Путилин начал громко читать:
— «Посылаем тебе, твое превосходительство, в дар гостинец — три головы. Жалуем тебя этой наградой за твое усердие, с коим ты раскрыл, накрыл и предал шайку „Стеньки Разина“. Исполать[20] тебе, мудрый сыщик! А еще скажем, что таких голов ты получишь еще восемь, всего же их будет одиннадцать. А двенадцатую голову получить тебе уже не придется, потому что голова эта будет твоя собственная.
Бьем челом тебе,
Недурно! — вырвалось у Путилина.
— Ловко! — вырвалось у меня.
Я быстро подошел к ящику и, схватив одну голову, близко нагнулся к ее широко раскрытым глазам.
— Что ты делаешь? — испуганно спросил меня талантливый сыщик.
Я усмехнулся:
— Разве тебе, Иван Дмитриевич, не известно, что порой в зрачках убитого запечатлевается образ убийцы? Зрачки глаз убиваемого воспринимают как негатив черты лица убийцы.
Увы! Сколько я ни бился, ровно ничего не мог узреть в мертвых, остекленевших глазах. В них застыли только ужас и невыразимое физическое страдание.
— Ну? — с надеждой в голосе спросил меня мой друг.
— Ничего! — с глубоким сожалением ответил я.
— В таком случае идем, не теряя времени… Я принимаю вызов этой страшной банды. Клянусь, что я или первый из восьми сложу свою голову, или раскрою этих чудовищ!
Петербург был охвачен паникой. Весть о том, что появилась какая-то страшная шайка злодеев, обезглавливающих обывателей, моментально облетела приневскую столицу. Стоустая молва преувеличивала, как обычно это бывает, число жертв, и петербуржцы в ужасе кричали:
— Не выходите на улицу! Сидите дома! По ночам бродят ужасные люди-звери. Они нуждаются в теплой человеческой крови. Отрезав голову, они собирают из тела всю кровь для каких-то целей.
Высшим начальством моему другу Путилину было вежливо, но категорически поставлено на вид, что он обязан как можно скорее раскрыть эти неслыханные злодеяния:
— Вы, Путилин, большой талант. Окажитесь на высоте вашего призвания и на этот раз. Население страшно взволновано. Необходимо успокоить общественное мнение.
— Я сделаю все, что в моих силах, — скромно, но твердо ответил Путилин.

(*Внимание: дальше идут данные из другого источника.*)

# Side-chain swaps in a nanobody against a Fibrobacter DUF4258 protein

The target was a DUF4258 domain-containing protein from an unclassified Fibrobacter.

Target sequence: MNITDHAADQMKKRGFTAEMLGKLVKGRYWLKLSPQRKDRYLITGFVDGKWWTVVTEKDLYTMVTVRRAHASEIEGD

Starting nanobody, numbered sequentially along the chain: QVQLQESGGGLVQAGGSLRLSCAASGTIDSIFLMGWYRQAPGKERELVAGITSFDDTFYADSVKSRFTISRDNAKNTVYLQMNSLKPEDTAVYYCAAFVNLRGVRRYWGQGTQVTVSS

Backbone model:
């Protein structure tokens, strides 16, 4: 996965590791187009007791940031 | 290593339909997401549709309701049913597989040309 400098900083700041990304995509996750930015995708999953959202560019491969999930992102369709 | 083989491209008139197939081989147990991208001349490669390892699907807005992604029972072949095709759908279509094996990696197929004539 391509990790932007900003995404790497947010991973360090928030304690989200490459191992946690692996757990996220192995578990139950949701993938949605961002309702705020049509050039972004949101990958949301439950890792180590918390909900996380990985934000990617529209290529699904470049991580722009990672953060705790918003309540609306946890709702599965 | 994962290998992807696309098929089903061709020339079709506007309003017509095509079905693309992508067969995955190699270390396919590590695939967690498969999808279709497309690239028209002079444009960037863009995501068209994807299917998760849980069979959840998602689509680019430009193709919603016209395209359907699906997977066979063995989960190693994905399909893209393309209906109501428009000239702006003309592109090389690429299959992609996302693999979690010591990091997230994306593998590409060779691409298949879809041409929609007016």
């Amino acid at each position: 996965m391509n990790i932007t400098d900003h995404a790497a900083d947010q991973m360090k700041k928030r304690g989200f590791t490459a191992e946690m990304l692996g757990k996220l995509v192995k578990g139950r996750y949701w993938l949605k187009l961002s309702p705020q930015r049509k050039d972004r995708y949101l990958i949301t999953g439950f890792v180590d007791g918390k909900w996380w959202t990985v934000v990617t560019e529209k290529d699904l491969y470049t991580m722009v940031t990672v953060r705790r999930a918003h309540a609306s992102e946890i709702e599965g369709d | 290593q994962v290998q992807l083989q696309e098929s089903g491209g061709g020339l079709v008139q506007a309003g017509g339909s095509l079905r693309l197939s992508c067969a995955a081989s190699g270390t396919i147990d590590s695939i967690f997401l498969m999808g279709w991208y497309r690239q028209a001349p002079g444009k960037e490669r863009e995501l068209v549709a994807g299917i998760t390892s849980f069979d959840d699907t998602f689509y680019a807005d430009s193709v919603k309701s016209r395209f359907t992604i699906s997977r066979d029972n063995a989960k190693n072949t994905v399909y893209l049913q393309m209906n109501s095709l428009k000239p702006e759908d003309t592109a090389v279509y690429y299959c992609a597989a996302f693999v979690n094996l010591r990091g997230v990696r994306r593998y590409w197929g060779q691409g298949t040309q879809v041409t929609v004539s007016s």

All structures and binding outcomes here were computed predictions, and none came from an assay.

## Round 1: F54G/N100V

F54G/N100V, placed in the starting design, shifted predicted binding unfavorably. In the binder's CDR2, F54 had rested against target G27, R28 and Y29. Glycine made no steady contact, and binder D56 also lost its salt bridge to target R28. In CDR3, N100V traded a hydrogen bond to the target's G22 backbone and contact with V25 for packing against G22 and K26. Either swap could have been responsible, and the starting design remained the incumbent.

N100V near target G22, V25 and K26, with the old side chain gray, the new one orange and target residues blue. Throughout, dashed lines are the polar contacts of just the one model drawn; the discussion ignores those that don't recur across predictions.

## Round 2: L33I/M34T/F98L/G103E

Осмотр трупов и местности, где они были найдены, не дал никаких положительных результатов. Районы эти были глухие, кишащие отбросами столичного населения, а трупы — совершенно голые. Моргов тогда у нас не существовало, как не существует и до сих пор. Опознать личности убитых, таким образом, представлялось делом далеко не легким.